Song
- Published: 1821
- Genre: English folk song
- Songwriter: Unknown

= The Snows They Melt the Soonest =

"The Snows They Melt the Soonest" (Roud 3154) is an English folk song dating back at least as far as 1821. It was mentioned, along with the lyrics, in Blackwood's Magazine (Edinburgh) of that year.

==History==
The melody was printed in Bruce and Stokoe's Northumbrian Minstrelsy in 1882, which also mentioned its publication in 1821 and noted that the contributor of the song was Thomas Doubleday (1790–1870), who put it to a melody ("My Love is Newly Listed") learned from a Newcastle street singer. Thomas Doubleday was a radical agitator who often contributed to Blackwood's.

The singer Anne Briggs first popularized the song in the 1960s and recorded it in 1971. It was later learned by Archie Fisher who passed it on to Dick Gaughan. Gaughan recorded it on his Handful of Earth album, the success of which further popularized the song.

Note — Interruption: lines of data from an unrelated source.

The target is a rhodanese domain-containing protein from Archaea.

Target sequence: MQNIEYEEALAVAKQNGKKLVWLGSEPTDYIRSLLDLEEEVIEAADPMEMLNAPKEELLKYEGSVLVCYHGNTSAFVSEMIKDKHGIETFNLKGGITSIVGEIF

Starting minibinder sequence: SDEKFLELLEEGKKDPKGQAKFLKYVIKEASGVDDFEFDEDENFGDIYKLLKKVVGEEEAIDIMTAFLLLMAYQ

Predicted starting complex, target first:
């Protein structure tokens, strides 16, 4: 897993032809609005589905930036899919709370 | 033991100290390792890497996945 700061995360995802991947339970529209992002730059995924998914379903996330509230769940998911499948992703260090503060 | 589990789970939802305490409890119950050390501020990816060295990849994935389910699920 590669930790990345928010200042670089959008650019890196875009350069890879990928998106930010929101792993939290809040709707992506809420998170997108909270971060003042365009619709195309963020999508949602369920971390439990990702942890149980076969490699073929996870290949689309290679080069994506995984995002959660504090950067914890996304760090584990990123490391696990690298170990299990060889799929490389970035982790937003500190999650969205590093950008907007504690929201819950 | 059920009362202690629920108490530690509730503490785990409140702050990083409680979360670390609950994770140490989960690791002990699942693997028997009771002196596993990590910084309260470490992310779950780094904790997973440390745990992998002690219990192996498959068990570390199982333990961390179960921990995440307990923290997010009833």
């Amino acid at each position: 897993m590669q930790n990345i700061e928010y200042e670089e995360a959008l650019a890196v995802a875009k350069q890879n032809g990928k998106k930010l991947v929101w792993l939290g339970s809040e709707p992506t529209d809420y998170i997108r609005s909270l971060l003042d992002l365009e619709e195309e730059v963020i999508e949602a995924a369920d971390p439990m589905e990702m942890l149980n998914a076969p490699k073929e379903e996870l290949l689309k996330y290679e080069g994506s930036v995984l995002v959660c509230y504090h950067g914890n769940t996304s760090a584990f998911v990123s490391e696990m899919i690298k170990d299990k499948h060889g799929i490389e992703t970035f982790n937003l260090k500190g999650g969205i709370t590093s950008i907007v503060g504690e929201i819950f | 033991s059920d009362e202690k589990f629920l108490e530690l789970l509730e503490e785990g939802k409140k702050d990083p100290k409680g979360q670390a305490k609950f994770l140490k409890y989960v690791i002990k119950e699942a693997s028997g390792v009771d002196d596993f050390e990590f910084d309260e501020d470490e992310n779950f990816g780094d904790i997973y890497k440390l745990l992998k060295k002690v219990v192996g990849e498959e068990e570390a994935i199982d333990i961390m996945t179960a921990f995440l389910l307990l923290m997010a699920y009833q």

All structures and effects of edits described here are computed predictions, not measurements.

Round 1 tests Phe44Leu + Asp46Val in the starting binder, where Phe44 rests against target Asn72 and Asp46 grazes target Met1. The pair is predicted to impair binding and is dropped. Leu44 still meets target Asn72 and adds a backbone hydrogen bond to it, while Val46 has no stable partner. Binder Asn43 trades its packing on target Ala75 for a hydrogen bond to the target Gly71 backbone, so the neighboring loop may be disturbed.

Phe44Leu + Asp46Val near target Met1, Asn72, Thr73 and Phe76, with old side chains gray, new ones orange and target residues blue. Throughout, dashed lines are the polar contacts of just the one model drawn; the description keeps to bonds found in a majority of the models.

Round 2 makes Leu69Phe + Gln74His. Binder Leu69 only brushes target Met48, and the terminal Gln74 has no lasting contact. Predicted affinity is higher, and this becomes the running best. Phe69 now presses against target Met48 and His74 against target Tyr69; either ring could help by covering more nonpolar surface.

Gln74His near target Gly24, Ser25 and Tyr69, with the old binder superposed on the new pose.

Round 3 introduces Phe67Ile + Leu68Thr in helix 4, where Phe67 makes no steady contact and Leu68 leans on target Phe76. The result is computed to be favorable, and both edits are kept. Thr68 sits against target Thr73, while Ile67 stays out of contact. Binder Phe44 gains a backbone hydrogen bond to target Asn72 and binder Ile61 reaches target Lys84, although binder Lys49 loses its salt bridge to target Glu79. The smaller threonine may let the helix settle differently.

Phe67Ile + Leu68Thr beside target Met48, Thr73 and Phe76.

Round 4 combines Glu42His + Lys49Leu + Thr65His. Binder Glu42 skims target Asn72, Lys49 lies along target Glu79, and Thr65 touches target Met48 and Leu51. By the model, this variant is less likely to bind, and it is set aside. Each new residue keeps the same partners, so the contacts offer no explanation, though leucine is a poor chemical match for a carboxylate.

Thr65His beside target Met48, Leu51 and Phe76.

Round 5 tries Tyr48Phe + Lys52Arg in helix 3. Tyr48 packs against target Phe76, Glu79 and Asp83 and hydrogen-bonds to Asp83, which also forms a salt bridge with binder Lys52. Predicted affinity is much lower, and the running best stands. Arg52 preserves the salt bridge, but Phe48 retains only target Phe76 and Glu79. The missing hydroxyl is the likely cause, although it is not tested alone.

The song was used in the 2008 BBC adaptation of Thomas Hardy's Tess of the d'Urbervilles.

==Lyrics==
The original lyrics as printed in Blackwood's Magazine, 1821, are:

O, the snow it melts the soonest when the winds begin to sing;
And the corn it ripens fastest when the frosts are setting in;
And when a woman tells me that my face she'll soon forget,
Before we part, I wad a crown, she's fain to follow't yet.

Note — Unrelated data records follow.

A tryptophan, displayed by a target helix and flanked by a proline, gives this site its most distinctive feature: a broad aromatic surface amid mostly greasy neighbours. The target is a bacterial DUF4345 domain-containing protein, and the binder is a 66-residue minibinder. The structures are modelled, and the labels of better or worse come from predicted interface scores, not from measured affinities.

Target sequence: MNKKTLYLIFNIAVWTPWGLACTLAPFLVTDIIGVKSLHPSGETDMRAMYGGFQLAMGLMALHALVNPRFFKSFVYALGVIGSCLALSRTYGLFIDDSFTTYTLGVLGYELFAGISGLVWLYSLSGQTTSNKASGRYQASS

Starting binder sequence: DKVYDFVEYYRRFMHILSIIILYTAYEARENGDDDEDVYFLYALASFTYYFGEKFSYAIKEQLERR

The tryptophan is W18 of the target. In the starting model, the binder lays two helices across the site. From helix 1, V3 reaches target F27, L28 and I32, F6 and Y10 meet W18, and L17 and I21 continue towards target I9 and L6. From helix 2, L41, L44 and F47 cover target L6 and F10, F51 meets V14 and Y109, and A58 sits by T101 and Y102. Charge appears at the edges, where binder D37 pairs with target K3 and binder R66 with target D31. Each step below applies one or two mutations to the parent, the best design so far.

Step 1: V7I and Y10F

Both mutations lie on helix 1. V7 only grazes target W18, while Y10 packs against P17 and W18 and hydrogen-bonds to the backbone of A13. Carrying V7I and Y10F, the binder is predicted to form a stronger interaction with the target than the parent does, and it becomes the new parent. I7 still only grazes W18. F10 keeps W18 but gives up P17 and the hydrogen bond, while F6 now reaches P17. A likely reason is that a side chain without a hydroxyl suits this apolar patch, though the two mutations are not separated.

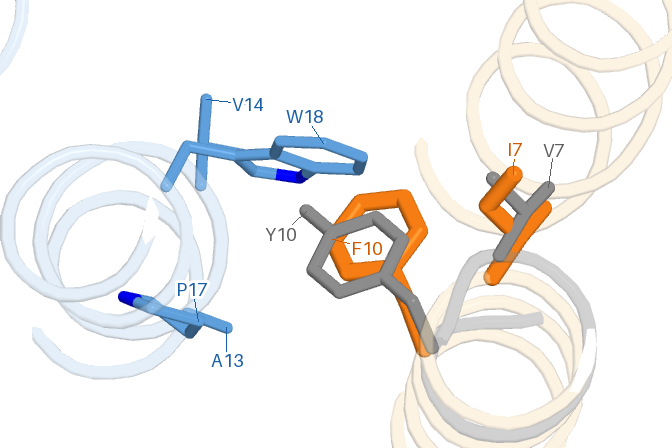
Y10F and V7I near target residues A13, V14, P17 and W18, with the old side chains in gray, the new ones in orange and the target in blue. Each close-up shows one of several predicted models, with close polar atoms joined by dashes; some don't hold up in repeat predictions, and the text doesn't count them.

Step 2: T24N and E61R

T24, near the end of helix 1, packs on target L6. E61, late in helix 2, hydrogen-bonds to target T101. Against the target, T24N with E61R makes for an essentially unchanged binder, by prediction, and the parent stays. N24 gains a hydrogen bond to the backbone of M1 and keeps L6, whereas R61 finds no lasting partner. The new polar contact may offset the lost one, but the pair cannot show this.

The snow it melts the soonest when the wind begins to sing;
And the swallow skims without a thought as long as it is spring;
But when spring goes, and winter blows, my lass, an ye'll be fain,
For all your pride, to follow me, were't cross the stormy main.

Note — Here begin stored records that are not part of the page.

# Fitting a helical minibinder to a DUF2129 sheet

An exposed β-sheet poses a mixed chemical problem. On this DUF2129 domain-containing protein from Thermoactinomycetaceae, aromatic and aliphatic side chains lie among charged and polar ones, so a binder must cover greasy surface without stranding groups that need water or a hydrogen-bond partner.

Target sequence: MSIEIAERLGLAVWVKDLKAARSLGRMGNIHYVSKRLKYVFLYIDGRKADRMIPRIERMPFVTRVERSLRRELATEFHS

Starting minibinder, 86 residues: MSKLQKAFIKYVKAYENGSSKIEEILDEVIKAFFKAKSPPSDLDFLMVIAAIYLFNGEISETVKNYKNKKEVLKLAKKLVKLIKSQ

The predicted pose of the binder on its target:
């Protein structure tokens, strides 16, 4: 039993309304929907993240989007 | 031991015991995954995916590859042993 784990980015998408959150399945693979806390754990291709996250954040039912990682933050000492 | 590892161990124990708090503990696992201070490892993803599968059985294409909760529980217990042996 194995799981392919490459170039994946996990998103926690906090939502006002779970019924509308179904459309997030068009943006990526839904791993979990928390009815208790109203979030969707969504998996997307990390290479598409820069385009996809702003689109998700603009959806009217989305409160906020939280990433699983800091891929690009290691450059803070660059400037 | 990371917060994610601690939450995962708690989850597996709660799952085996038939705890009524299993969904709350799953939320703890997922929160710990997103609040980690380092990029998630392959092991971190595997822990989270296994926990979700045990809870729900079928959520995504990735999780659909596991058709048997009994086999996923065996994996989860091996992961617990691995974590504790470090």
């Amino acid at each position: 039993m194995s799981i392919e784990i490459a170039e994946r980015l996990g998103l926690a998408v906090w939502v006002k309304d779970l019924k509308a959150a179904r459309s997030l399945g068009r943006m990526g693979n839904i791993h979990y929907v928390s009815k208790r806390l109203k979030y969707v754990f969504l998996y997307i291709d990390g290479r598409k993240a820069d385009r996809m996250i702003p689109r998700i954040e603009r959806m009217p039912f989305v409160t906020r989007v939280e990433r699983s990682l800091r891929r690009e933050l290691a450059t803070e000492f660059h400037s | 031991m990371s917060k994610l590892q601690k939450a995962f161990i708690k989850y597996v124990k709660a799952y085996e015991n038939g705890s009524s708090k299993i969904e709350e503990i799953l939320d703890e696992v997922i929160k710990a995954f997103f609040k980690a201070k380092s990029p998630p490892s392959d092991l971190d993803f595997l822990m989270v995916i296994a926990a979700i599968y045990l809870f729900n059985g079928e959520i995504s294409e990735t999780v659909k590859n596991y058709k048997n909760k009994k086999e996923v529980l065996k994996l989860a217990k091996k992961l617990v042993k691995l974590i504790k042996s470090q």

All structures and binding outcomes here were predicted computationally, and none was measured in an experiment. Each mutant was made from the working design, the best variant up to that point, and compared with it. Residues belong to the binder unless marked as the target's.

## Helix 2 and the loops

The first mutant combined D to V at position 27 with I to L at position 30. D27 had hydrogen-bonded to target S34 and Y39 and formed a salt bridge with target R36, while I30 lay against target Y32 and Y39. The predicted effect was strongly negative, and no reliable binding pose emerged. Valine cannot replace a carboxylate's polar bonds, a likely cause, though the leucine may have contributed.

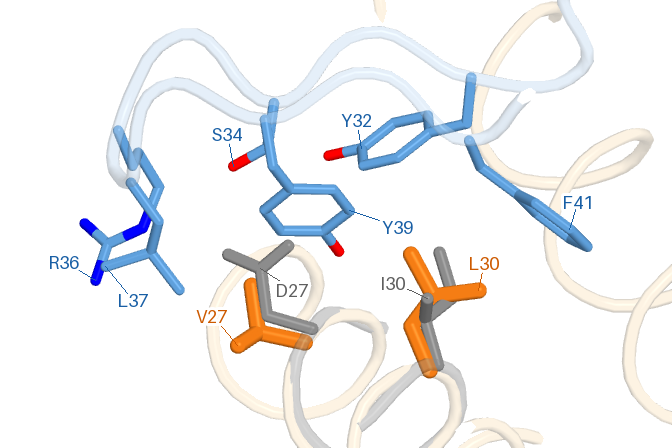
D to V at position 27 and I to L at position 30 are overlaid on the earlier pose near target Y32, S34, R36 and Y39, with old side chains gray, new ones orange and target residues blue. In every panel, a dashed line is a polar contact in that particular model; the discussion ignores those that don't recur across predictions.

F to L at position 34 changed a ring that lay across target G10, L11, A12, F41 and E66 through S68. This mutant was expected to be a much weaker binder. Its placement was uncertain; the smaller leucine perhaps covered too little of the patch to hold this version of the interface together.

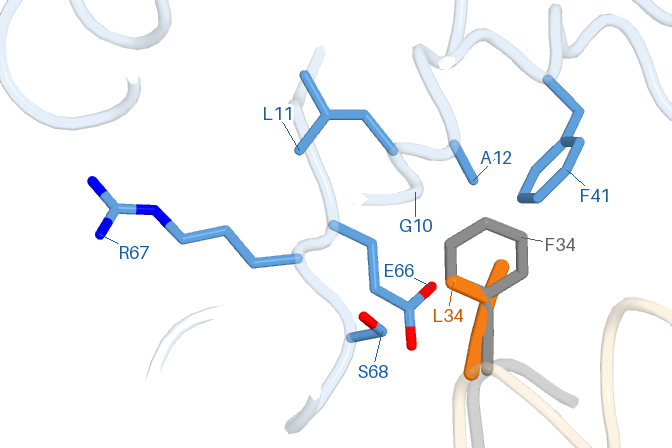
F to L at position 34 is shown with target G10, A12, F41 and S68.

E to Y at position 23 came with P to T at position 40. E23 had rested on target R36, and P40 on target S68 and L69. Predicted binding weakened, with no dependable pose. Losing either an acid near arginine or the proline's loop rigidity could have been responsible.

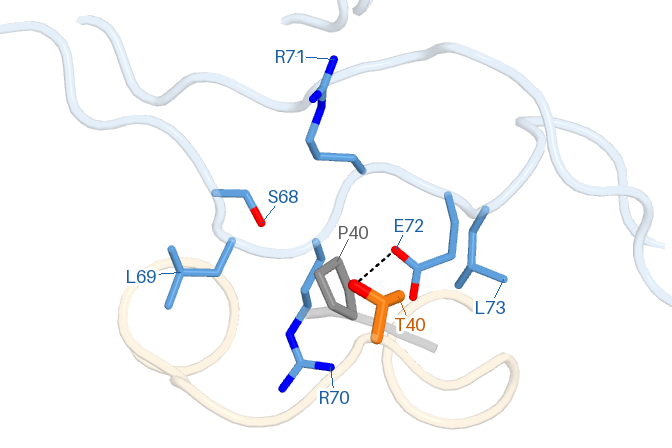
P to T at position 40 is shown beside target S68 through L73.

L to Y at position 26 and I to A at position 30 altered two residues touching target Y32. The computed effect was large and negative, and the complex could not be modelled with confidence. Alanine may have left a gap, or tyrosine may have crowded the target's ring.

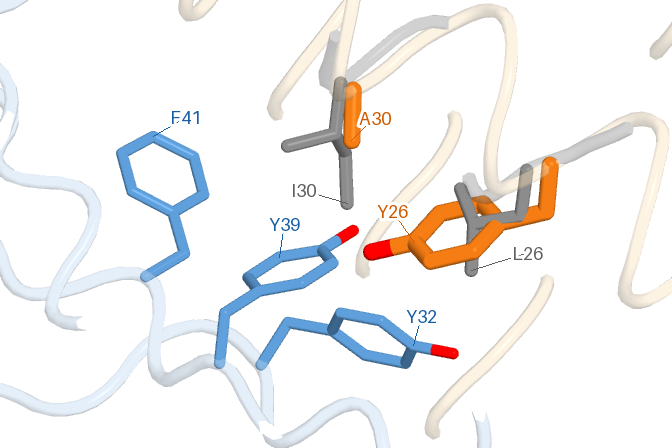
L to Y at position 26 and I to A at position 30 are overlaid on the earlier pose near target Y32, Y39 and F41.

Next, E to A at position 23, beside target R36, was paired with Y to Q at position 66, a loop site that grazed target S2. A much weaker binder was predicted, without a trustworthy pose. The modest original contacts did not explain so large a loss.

O, the snow it melts the soonest when the wind begins to sing;
The bee that flew when summer shined, in winter cannot sting;
I've seen a woman's anger melt between the night and morn,
And it's surely not a harder thing to tame a woman's scorn.

O, never say me farewell here -no farewell I'll receive,
For you shall set me to the stile, and kiss and take your leave;
But I'll stay here till the woodcock comes, and the martlet takes his wing,
Since the snow aye melts the soonest, lass, when the wind begins to sing.

==Recordings==
- Archie Fisher, Archie Fisher (1968)
- Anne Briggs, Anne Briggs (1971)
- Pentangle, Solomon's Seal (1972)
- Horslips, Drive the Cold Winter Away (1975)
- The Furey Family, without title (recorded 1975, released 1977)
- Dick Gaughan, Handful of Earth, (Topic 12TS419) (1981)
- John Renbourn & Robin Williamson, Wheel of Fortune (1993)
- Old Blind Dogs, Legacy (1995)
- Maighread Ní Dhomhnaill & Tríona Ní Dhomhnaill, Celtic Christmas Volume III: A Windham Hill Sampler (1997)
- Eliza Carthy, Red Rice (1998)
- Karan Casey, The Winds Begin to Sing (2001)
- James Yorkston and the Athletes, Just Beyond the River (2004)
- Stonecircle, Winter Sky (2005)
- Cara Dillon, After the Morning (2006)
- Fit & Limo, Astralis (2007)
- Sting, If on a Winter's Night... (2009)
- The Longest Johns, Christmas At Sea (2013)
- Peter Knight's Gigspanner Big Band, Natural Invention (2019)
- Lewis Barfoot, Home (2023)
- Ninebarrow, The Colour of Night (2023)
- Broom Bezzums, Winterman (2012)
- Julianne Regan and Tim Bricheno of All About Eve, Winter 2023 (2023)
Being a well-documented song publicised by English Folk Dance and Song Society, and Mainly Norfolk, the song was recorded by Jon Boden and Oli Steadman for inclusion in their respective lists of daily folk songs "A Folk Song a Day" and "365 Days Of Folk".